Aim of the exercise: The result should be every line in the data below that carries the string "expected".
++++ The data
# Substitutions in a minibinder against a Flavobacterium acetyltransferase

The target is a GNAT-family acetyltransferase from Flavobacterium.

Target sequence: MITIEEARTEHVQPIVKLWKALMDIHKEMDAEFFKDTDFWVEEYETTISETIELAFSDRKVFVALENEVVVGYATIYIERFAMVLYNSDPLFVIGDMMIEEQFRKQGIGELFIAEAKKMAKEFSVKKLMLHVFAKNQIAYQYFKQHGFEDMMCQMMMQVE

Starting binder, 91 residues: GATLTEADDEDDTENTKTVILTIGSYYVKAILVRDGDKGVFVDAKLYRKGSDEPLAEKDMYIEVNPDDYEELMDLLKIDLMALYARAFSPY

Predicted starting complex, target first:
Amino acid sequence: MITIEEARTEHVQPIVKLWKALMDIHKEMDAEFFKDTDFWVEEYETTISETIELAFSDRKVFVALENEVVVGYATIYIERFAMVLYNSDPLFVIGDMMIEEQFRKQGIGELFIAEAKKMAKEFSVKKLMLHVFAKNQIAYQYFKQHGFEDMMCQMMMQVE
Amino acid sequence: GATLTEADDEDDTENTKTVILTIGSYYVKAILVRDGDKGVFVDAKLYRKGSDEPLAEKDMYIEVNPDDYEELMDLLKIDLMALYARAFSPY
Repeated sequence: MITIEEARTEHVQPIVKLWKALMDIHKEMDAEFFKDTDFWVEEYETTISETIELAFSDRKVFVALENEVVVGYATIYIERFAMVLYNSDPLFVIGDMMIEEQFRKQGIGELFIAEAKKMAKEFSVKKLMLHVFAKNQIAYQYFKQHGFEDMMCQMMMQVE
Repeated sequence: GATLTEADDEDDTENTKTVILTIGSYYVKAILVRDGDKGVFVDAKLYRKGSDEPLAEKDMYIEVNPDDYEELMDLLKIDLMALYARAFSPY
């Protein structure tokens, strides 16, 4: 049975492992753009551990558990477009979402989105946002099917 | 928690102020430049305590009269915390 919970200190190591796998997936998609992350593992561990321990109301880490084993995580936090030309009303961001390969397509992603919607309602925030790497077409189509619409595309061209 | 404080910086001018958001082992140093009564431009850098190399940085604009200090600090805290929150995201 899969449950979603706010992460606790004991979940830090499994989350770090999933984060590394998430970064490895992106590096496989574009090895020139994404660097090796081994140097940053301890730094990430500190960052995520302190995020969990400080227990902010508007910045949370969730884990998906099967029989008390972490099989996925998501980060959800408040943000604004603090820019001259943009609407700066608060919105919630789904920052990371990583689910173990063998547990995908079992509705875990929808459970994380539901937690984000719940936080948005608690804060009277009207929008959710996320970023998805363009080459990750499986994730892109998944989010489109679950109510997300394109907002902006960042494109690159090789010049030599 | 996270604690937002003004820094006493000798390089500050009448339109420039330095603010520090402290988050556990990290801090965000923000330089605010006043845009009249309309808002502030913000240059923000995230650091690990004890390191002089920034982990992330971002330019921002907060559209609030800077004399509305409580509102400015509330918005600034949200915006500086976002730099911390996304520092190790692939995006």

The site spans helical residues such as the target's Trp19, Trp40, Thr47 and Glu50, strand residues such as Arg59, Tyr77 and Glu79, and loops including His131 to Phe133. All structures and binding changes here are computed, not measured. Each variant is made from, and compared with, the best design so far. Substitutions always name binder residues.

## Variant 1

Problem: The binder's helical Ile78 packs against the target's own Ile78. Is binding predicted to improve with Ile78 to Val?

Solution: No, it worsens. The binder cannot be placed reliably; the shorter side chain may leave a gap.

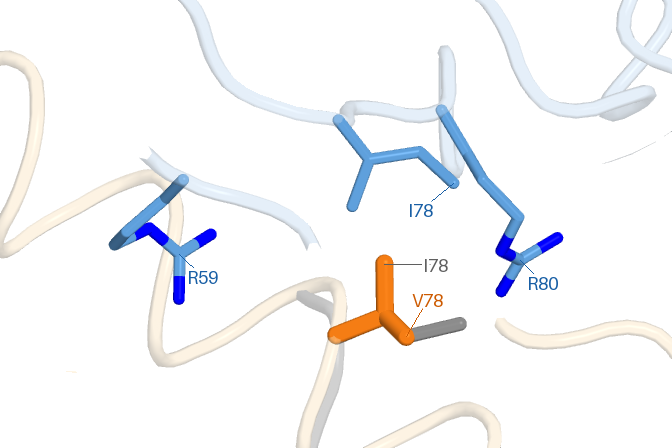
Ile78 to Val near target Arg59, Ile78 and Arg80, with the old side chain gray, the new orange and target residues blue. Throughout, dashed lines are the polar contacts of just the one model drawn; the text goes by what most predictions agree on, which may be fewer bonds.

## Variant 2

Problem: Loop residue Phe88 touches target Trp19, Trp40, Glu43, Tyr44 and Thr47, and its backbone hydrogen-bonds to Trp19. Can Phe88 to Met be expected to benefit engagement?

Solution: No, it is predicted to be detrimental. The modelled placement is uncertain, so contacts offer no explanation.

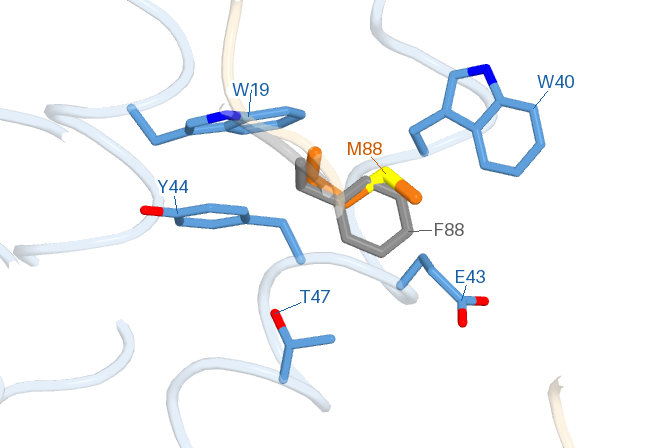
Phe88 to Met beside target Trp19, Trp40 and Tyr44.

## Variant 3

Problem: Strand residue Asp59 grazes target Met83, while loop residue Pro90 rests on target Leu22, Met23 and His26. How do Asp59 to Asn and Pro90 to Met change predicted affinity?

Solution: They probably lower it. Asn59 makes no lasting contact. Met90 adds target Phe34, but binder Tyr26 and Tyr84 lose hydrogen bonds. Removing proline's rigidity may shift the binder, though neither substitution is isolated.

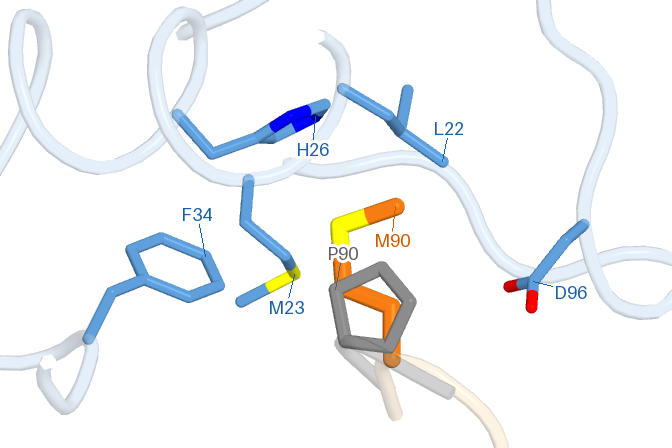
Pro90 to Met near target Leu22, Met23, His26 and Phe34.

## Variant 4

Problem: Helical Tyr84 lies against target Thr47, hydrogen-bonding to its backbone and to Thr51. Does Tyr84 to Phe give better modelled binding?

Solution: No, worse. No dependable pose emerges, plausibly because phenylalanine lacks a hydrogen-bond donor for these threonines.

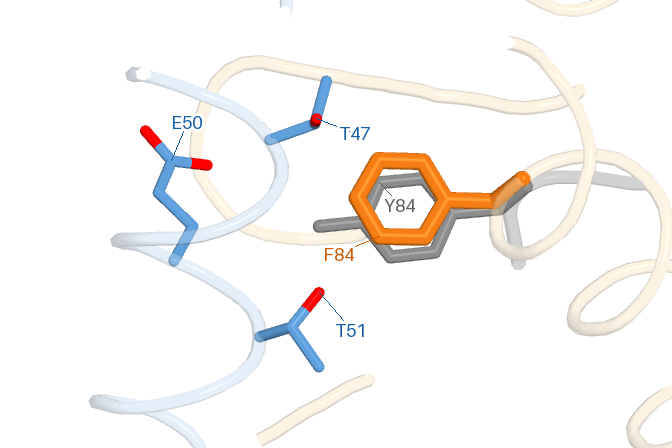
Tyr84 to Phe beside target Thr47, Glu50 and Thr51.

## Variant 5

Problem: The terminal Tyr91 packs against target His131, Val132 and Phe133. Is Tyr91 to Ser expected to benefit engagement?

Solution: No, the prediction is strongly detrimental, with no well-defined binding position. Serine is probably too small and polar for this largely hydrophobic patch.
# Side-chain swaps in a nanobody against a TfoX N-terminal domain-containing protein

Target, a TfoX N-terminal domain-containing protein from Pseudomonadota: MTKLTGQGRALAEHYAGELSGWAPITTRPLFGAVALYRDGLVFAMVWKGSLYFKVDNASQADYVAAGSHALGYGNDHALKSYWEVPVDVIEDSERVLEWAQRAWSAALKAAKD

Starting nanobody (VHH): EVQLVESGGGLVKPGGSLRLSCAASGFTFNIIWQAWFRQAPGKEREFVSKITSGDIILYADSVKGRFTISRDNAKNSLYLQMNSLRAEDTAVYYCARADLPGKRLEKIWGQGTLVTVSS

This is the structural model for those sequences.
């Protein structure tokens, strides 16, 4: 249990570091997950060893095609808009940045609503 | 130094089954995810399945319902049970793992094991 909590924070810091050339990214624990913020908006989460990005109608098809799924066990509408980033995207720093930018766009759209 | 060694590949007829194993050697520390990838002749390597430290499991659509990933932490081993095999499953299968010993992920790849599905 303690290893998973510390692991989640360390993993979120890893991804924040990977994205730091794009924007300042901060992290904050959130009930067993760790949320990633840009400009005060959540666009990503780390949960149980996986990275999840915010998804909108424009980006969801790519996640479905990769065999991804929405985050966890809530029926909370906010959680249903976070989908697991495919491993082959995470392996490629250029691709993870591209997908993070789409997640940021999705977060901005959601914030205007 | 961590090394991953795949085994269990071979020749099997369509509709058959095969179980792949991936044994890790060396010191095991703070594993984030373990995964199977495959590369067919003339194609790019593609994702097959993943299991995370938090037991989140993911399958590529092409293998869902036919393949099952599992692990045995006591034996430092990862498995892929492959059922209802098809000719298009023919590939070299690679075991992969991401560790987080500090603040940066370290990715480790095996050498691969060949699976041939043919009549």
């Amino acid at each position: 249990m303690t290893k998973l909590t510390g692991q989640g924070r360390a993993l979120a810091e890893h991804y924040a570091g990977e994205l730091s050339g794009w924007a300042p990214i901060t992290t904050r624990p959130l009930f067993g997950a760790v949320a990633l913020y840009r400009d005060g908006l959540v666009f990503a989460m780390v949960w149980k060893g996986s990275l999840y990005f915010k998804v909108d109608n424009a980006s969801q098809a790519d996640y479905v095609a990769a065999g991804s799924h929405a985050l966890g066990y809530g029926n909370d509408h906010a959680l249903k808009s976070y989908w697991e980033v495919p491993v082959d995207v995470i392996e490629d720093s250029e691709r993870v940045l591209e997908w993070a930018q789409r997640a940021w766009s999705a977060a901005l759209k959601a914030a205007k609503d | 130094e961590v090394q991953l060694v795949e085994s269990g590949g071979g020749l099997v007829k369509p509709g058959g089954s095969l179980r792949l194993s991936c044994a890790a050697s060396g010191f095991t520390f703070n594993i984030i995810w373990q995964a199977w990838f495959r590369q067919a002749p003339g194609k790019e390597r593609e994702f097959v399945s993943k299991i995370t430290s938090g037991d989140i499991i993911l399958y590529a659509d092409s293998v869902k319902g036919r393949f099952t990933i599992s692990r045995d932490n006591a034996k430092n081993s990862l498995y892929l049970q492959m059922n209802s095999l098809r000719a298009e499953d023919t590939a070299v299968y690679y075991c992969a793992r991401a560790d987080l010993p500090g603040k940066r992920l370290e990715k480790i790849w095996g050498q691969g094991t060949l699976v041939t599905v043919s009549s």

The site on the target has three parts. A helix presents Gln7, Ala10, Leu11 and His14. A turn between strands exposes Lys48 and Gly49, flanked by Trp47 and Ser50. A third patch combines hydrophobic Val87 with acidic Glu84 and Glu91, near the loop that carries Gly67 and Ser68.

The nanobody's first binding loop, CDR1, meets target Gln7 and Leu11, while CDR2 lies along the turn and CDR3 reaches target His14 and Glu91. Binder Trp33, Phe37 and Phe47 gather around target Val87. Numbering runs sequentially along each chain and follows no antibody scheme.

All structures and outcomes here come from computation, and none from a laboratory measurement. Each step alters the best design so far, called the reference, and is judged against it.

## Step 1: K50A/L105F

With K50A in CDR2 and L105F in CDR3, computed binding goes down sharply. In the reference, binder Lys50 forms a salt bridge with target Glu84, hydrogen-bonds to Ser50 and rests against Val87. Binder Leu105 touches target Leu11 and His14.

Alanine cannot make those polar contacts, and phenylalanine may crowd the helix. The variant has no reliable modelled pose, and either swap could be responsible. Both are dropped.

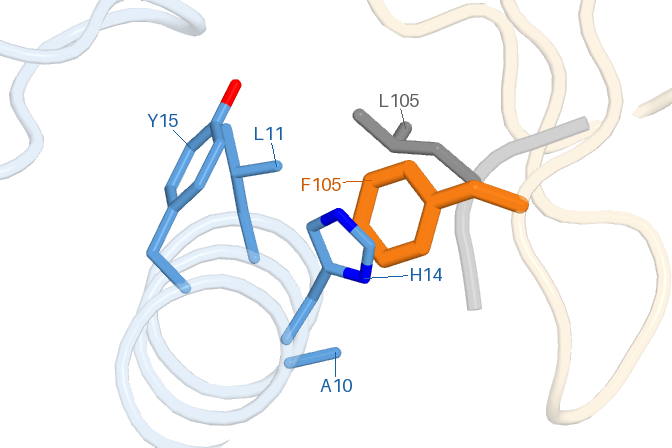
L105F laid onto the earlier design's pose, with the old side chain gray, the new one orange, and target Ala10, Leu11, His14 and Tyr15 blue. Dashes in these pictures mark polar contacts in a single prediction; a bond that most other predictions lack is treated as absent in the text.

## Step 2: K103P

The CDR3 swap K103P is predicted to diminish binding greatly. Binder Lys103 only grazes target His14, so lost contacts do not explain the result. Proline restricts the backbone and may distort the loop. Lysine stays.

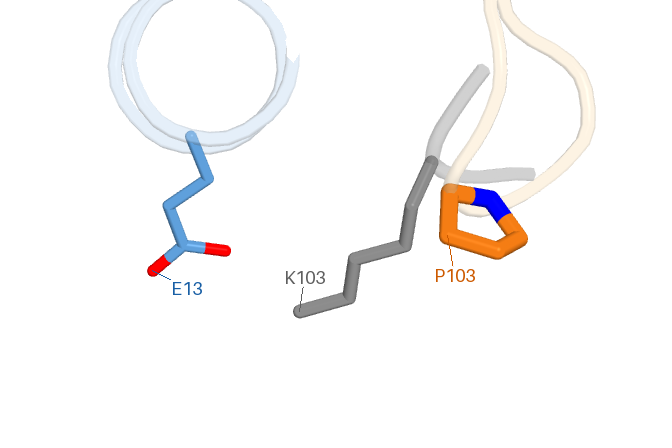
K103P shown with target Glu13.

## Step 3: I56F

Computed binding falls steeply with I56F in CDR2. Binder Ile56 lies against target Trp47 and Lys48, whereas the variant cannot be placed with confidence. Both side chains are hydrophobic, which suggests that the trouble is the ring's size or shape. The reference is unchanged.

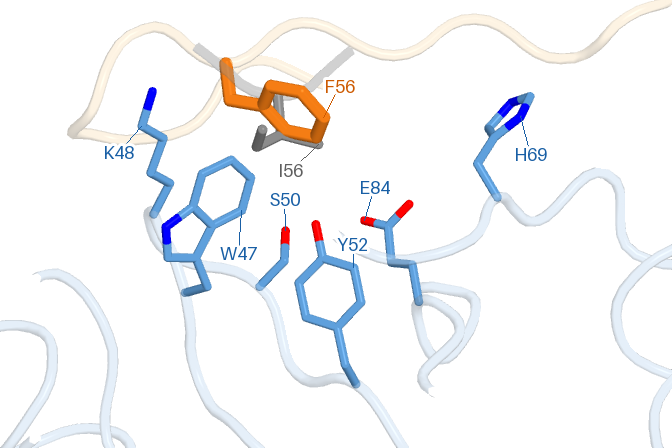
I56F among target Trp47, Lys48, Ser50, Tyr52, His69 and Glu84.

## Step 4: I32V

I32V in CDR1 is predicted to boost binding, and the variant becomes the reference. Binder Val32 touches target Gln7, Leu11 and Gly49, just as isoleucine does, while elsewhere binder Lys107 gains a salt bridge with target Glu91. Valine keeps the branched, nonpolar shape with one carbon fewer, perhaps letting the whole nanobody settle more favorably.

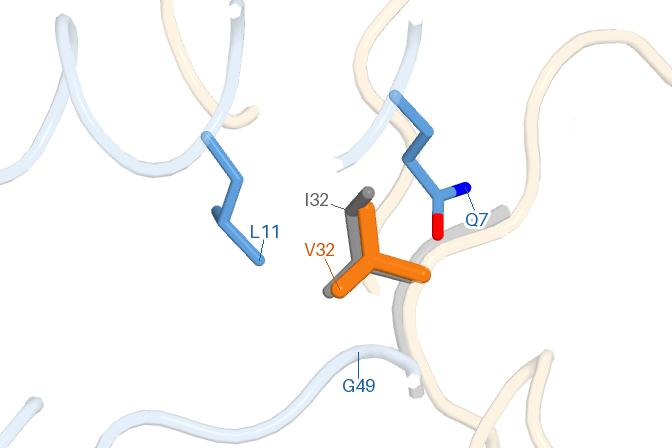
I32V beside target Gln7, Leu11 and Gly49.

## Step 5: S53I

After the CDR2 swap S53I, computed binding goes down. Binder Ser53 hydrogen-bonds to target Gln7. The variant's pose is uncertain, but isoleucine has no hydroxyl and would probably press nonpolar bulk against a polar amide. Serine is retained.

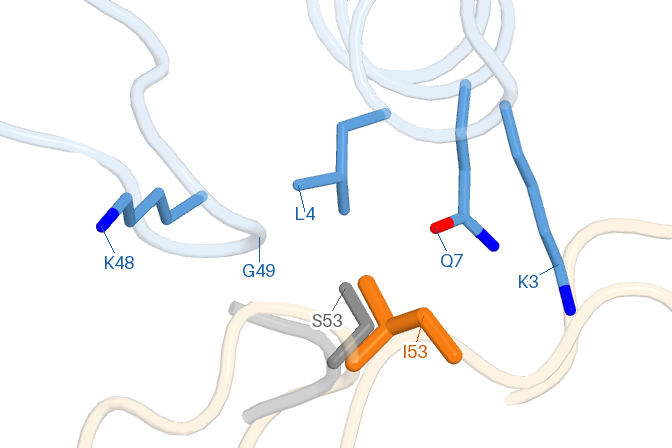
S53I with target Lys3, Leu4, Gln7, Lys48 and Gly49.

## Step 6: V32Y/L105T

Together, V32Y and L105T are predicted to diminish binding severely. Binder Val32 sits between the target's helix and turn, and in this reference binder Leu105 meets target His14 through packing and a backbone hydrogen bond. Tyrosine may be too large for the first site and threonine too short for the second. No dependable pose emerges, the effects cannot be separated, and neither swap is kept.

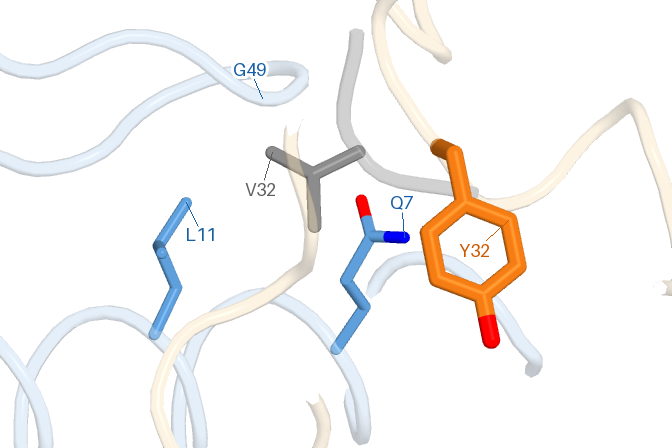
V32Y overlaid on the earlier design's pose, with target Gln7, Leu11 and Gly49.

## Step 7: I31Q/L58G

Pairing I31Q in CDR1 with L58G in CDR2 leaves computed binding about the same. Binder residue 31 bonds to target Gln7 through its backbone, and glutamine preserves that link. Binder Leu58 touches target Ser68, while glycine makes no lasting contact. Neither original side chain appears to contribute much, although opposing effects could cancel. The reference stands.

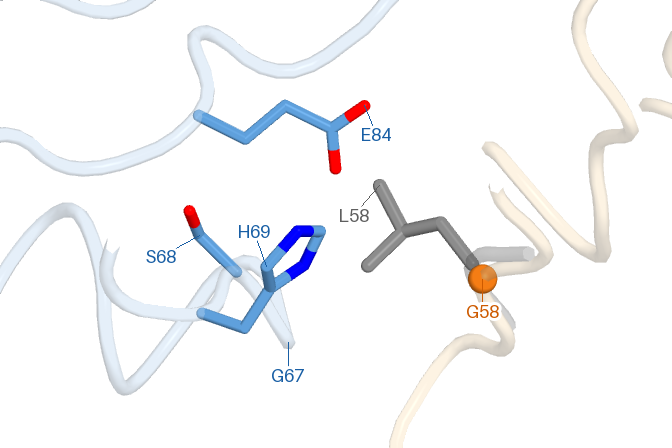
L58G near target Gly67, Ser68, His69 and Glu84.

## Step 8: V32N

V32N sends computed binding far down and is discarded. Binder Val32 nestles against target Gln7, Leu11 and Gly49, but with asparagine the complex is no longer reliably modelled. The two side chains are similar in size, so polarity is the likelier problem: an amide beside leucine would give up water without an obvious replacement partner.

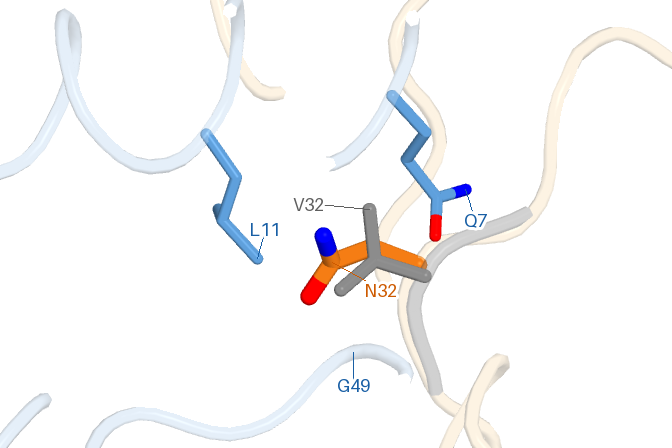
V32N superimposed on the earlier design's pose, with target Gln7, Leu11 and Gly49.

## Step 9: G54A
++++++++
Final answer:
Problem: Loop residue Phe88 touches target Trp19, Trp40, Glu43, Tyr44 and Thr47, and its backbone hydrogen-bonds to Trp19. Can Phe88 to Met be expected to benefit engagement?
Problem: The terminal Tyr91 packs against target His131, Val132 and Phe133. Is Tyr91 to Ser expected to benefit engagement?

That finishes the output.